-2 upvotes, 1 direct replies (showing 1)
View submission: Yes, Dads Can Struggle With Postpartum Depression—Here’s Why
I get so fucking sick of hearing this every time something has an affect on men.
Bones break in different ways, but they're all refered to as "fractures". Trauma from a car crash is different from trauma experienced by a soldier, but it's still PTSD. And PPD experienced by those who give birth and those who don't is different, *but it's still PPD*.
Nothing is ever "the same" for women. Men and women are different. But every. Fucking. Time. Someone brings up an issue that affects men, there's always someone derailing by talking about "how it affects women differently". And it gets echoed constantly by people trying to diminish the issues men face.
I have literally never once seen a thread talking about an issue that affects both men and women, that did not have at least one person trying to make this argument and *I am tired of it*.
If you want to talk about how PPD affects women and men differently, that's fine.

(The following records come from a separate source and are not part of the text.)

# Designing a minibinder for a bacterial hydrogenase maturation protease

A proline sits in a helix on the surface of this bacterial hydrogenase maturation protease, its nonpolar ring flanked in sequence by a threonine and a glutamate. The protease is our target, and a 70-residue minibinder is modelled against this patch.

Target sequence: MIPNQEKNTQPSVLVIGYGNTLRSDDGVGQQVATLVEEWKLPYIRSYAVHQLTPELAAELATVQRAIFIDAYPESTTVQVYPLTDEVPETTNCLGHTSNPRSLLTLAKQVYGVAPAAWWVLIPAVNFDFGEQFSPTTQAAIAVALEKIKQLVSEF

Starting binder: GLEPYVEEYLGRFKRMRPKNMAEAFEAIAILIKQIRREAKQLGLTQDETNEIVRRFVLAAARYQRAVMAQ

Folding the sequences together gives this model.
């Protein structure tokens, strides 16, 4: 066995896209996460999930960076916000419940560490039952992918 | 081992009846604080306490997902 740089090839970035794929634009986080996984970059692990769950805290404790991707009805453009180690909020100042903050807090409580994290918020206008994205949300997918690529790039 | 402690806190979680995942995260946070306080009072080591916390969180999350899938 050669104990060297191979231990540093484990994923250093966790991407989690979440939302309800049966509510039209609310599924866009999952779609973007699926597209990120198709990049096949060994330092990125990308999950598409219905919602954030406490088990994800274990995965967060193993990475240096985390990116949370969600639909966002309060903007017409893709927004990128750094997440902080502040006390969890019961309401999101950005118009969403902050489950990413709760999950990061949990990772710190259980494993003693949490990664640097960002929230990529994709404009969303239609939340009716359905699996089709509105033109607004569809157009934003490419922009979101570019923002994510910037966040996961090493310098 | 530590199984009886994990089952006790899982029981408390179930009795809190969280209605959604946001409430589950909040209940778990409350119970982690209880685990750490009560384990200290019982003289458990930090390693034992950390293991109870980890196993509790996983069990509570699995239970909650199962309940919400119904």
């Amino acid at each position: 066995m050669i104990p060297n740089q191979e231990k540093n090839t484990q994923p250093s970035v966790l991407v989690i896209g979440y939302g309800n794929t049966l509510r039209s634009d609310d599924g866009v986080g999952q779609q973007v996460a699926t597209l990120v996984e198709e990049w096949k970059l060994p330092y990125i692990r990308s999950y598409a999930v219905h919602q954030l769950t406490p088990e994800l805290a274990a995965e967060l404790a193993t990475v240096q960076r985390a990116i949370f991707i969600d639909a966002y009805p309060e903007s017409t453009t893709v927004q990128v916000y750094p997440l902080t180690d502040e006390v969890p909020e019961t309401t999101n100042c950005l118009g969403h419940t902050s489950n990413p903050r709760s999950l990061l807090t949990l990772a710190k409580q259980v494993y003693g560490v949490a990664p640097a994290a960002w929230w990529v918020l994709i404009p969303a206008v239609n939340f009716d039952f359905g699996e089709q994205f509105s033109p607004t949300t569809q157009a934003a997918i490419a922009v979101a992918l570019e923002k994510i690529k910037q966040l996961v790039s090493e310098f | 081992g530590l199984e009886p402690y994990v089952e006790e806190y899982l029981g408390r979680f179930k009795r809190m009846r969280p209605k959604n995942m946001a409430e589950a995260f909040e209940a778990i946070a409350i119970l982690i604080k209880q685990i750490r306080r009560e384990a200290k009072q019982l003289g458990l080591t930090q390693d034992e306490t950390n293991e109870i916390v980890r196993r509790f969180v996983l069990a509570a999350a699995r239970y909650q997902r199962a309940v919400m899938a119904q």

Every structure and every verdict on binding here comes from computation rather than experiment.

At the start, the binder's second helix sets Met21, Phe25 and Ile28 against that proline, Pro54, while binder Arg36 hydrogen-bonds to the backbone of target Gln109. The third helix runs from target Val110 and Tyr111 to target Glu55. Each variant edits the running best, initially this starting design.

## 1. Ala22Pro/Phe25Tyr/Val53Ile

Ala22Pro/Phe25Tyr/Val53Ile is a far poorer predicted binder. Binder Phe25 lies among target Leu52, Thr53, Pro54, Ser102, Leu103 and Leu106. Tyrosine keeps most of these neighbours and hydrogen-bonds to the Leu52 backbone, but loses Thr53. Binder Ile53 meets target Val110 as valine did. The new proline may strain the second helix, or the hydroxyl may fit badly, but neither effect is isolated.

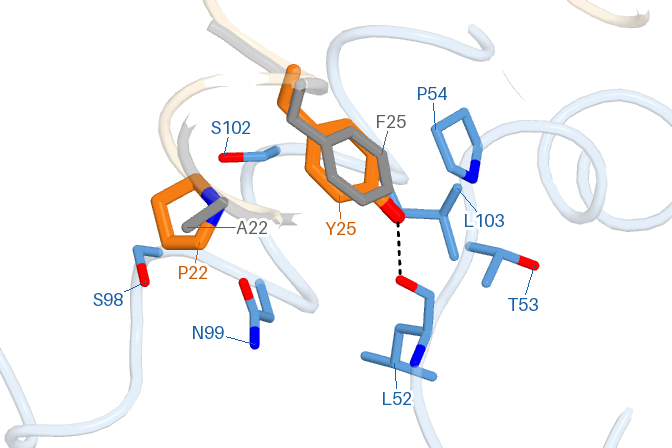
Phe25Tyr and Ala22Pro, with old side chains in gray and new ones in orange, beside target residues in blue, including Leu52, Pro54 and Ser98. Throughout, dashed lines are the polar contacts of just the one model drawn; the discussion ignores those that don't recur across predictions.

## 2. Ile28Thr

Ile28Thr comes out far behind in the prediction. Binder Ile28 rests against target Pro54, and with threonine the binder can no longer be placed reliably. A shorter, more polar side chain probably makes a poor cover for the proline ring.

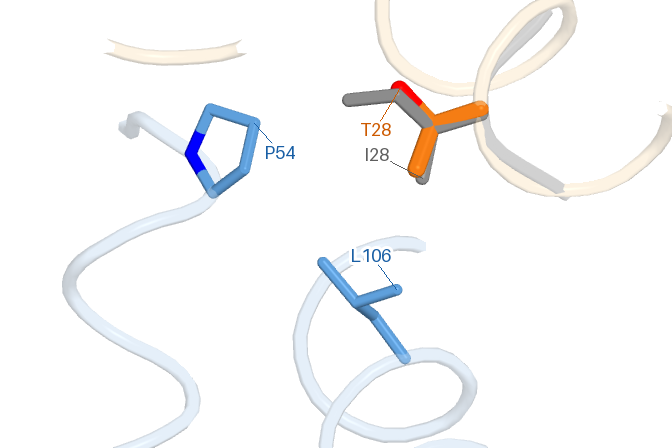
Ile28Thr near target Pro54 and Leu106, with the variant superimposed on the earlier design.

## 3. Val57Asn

But stop making it about how it's somehow hurting women or disrespectful to women for men to talk about a roughly similar issue affects them- all over semantics.

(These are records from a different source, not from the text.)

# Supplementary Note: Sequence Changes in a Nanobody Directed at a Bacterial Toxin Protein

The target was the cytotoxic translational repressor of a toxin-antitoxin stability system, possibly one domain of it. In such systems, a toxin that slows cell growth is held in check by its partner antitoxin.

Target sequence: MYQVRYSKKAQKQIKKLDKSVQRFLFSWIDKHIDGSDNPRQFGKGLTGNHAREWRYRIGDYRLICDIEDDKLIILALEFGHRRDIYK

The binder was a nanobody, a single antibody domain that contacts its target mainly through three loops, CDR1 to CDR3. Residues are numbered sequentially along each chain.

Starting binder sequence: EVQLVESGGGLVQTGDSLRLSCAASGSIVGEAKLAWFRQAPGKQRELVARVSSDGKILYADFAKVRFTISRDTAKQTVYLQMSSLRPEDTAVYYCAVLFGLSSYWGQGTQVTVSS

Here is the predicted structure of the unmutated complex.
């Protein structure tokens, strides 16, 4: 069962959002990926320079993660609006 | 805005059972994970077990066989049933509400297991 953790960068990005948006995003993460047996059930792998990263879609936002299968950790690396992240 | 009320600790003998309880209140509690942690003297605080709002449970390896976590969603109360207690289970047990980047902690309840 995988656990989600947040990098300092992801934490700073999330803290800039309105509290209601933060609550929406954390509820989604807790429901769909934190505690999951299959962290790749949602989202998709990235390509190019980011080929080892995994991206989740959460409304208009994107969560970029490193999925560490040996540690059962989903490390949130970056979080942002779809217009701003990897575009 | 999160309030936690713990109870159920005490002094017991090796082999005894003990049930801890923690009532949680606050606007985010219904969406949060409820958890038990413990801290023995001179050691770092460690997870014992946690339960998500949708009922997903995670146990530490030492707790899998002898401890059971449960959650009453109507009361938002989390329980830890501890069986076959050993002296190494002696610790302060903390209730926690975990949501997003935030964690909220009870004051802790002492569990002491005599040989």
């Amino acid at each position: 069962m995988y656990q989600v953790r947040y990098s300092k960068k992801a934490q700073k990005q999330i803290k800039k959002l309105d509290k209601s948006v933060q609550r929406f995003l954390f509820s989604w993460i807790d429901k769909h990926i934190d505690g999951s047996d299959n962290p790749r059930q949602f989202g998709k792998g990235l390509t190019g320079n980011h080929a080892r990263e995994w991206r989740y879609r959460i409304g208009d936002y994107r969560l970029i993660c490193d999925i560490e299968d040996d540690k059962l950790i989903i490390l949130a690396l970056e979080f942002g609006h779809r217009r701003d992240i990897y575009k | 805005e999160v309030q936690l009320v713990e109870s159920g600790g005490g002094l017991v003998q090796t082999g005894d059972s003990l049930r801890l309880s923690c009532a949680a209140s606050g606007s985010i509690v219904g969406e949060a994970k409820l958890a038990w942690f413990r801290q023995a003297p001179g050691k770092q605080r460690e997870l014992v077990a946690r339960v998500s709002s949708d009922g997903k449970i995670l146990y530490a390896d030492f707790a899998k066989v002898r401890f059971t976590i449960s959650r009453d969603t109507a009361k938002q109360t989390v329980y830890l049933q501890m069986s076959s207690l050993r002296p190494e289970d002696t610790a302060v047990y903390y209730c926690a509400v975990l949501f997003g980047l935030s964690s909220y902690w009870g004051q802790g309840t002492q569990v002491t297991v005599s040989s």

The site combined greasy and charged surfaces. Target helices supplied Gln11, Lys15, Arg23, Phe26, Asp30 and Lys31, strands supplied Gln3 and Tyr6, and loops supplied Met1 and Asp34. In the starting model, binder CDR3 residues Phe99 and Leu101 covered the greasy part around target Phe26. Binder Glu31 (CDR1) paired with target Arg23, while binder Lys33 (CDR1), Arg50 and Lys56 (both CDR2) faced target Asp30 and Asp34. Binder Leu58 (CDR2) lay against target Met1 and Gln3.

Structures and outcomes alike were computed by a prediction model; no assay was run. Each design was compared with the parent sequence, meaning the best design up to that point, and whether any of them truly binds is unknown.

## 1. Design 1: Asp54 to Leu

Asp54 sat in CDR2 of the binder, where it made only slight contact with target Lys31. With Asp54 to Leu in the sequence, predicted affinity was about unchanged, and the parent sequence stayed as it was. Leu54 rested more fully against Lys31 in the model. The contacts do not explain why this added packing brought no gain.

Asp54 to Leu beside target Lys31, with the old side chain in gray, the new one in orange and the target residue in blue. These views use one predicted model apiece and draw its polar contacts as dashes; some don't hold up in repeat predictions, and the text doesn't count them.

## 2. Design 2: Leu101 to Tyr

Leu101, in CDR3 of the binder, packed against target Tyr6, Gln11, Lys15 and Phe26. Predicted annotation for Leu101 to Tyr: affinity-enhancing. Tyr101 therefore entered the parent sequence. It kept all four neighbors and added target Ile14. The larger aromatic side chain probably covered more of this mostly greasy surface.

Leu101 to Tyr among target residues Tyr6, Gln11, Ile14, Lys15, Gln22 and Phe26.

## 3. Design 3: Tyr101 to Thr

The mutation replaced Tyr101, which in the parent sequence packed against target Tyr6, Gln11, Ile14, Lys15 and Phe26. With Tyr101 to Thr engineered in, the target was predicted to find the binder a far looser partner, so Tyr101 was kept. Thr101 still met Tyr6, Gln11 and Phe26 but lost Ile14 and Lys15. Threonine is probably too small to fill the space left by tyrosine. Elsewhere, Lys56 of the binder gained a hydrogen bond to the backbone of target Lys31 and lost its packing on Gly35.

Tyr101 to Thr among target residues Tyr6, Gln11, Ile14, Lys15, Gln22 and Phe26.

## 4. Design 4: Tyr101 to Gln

Comment by Jealous-Factor7345 at 10/01/2025 at 18:52 UTC
10 upvotes, 2 direct replies
I'm sorry, but you're just wrong about this. It's comparing apples and oranges, and no amount of being mad about it changes it. A fracture isn't the same as an infarction isn't the same as an aneurism.
Nothing is ever "the same" for women.
Lots of things are "the same". This just isn't one of them. PPD/PPA is a specific experience relating to what happens to women after giving birth. Men quite literally can't be post partum because they're not the ones who gave birth.
Talking about male PPD is like using the pronoun "we" when discussion pregnancy. Only one member of the couple is pregnant, and its not the man. That doesn't diminish the experience of being an expectant father, but it does differentiate it.
Some things just aren't symmetrical in life, and that's ok. You don't have to experience the same thing as someone else for it to be important.
But stop making it about how it's somehow hurting women or disrespectful to women for men to talk about a roughly similar issue affects them- all over semantics.
Either semantics matter or they don't. If they matter, then it matters how we refer to PPD. If it doesn't, why are you arguing with me.